111 王子ジルフォニア
王の述懐が終わった後、しばらく場を沈黙が支配していた。その沈黙はジルによって破られた。
「お話は分かりました。なぜ私が捨てられなければならなかったのかも。正直なところいまは頭が混乱していて父上、母上に何を言ったら良いか分かりません。とりあえず、私はこれからどうなるのでしょうか?」
王もシーリスもユベールも、ジルの心情に理解を示す。今までの自分の人生の根底が覆させるような事実が明かされたばかりなのだ、すぐに適応できないのは無理も無いだろう。
「殿下、あなたが王の御子であることを国中に発表します。殿下は王族として遇されます。ですが、正妃の御子ではないため残念ながら王位継承権はございません」
正妻の子以外の妾腹の子などは「庶子」、「落とし子」と呼ばれ、差別的な待遇を受けることが多い。社会的に卑しまれ、身分的に上昇することが難しく、母子ともに苦労するのが通常である。ただジルの場合は、王の子であり、イシス教の最高司祭の子であるため、いささか事情は異なってくる。公的に身分を保証してやらねば、それぞれの名に傷がつくことになるだろう。

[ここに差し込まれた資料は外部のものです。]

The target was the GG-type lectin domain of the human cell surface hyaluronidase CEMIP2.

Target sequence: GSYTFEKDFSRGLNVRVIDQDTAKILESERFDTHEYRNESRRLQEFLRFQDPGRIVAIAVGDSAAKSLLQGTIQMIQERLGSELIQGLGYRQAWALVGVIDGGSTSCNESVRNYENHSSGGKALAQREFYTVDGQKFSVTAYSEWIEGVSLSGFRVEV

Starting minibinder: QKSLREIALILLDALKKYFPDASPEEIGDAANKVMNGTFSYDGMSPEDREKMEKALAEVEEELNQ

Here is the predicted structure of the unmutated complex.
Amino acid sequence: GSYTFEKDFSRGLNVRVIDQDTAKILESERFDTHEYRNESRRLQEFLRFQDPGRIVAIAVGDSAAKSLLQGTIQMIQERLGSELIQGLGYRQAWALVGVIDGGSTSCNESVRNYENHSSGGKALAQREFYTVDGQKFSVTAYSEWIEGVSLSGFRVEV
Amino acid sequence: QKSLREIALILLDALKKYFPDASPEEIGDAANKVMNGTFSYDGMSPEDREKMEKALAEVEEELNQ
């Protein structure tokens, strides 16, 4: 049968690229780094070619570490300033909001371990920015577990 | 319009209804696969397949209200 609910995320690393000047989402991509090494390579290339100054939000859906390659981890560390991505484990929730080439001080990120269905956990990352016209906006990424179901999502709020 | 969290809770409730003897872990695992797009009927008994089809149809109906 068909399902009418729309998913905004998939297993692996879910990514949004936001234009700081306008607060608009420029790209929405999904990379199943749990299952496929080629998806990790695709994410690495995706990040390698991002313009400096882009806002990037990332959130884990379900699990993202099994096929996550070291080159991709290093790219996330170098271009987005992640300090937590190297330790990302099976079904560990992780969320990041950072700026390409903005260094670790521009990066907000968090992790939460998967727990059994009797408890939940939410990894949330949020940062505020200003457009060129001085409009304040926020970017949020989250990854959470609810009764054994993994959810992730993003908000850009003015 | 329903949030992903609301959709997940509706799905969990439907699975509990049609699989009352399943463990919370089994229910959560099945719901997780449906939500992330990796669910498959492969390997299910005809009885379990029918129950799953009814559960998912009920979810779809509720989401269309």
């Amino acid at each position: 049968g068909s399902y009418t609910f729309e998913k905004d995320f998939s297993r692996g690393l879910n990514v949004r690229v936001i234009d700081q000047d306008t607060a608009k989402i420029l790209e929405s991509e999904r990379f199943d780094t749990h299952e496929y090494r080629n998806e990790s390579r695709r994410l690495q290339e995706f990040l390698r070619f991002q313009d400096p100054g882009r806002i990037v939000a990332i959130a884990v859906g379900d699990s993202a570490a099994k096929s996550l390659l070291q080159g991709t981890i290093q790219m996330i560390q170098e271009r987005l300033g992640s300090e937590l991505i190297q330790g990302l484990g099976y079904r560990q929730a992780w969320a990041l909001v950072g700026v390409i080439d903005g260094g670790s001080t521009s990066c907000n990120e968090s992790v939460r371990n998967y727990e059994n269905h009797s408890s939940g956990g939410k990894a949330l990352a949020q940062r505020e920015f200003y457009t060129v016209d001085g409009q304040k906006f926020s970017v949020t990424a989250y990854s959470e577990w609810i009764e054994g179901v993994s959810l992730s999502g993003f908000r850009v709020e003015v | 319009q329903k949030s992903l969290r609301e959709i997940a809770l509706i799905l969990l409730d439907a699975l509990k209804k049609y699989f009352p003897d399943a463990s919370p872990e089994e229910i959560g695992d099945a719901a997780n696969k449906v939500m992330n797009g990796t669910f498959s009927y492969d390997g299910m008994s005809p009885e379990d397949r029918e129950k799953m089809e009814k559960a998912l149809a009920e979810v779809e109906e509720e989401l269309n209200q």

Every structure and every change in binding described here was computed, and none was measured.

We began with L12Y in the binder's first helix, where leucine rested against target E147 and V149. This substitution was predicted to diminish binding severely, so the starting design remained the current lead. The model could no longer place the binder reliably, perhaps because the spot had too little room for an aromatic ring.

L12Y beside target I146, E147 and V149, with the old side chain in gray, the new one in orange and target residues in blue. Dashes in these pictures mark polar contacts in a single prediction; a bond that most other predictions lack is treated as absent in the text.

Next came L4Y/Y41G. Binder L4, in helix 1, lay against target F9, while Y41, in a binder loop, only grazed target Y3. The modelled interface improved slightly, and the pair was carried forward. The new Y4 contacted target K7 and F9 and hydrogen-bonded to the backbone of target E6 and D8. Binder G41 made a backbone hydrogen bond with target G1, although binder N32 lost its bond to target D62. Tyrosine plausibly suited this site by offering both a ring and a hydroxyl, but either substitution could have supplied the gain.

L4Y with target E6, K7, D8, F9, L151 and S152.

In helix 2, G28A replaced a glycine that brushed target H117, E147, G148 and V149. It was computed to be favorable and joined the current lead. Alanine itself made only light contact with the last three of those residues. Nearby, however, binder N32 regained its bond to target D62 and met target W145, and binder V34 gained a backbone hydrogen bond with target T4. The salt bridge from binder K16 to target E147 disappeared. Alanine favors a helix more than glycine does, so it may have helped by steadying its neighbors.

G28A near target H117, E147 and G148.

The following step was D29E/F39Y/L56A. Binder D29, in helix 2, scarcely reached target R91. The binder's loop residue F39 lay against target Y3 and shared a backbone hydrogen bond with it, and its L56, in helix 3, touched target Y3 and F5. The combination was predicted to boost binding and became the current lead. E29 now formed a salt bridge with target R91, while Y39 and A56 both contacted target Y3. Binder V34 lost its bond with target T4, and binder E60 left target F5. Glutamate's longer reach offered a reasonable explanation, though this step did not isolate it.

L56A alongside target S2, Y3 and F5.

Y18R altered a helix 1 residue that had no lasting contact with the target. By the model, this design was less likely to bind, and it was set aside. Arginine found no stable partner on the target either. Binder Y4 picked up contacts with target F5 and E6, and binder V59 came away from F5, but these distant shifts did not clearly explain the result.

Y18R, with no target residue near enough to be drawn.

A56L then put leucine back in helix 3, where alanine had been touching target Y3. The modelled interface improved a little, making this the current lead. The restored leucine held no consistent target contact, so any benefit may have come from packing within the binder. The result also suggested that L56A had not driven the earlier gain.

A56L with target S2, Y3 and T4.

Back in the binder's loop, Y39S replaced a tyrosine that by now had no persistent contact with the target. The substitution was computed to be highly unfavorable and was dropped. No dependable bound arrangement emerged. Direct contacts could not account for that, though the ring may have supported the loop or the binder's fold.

「それと現在殿下は第二方面軍の上級魔術師をされておられますが、王族たる方を前線の、しかも司令官の部下として配属しておくわけにはいきません。その任を解消し、新たにあなたを魔導師に任じ、王宮に常駐していただきます」
王やユベールはジルの身分をどうするか苦心したようであった。前線の軍において、上級魔術師は決して低い身分ではないが、アムネシアの部下であることには変わりはない。王族が家臣の部下になるのは具合が悪いのである。
魔導師であれば、国政に参加することから基本的に王宮に務めることになり、王やユベールの目の届くところに置くことができるというわけである。
「あなたはフリギア解放において大きな武勲をたてられています。今また王子であることが明らかになった上は、さして過分な人事とは言えますまい」
正直なところ、このような形で昇進するのはジルの本意ではなかった。だが、もはやアムネシアに仕えることが難しいというのは理屈として分かるだけに受け入れないわけにはいかなかった。
いままで自分が築いてきた人間関係が今大きく変わろうとしている。友や同僚、上司はそれぞれどんな反応をするのだろうか。
ジルは王の子として認められることを決して喜んではいなかった。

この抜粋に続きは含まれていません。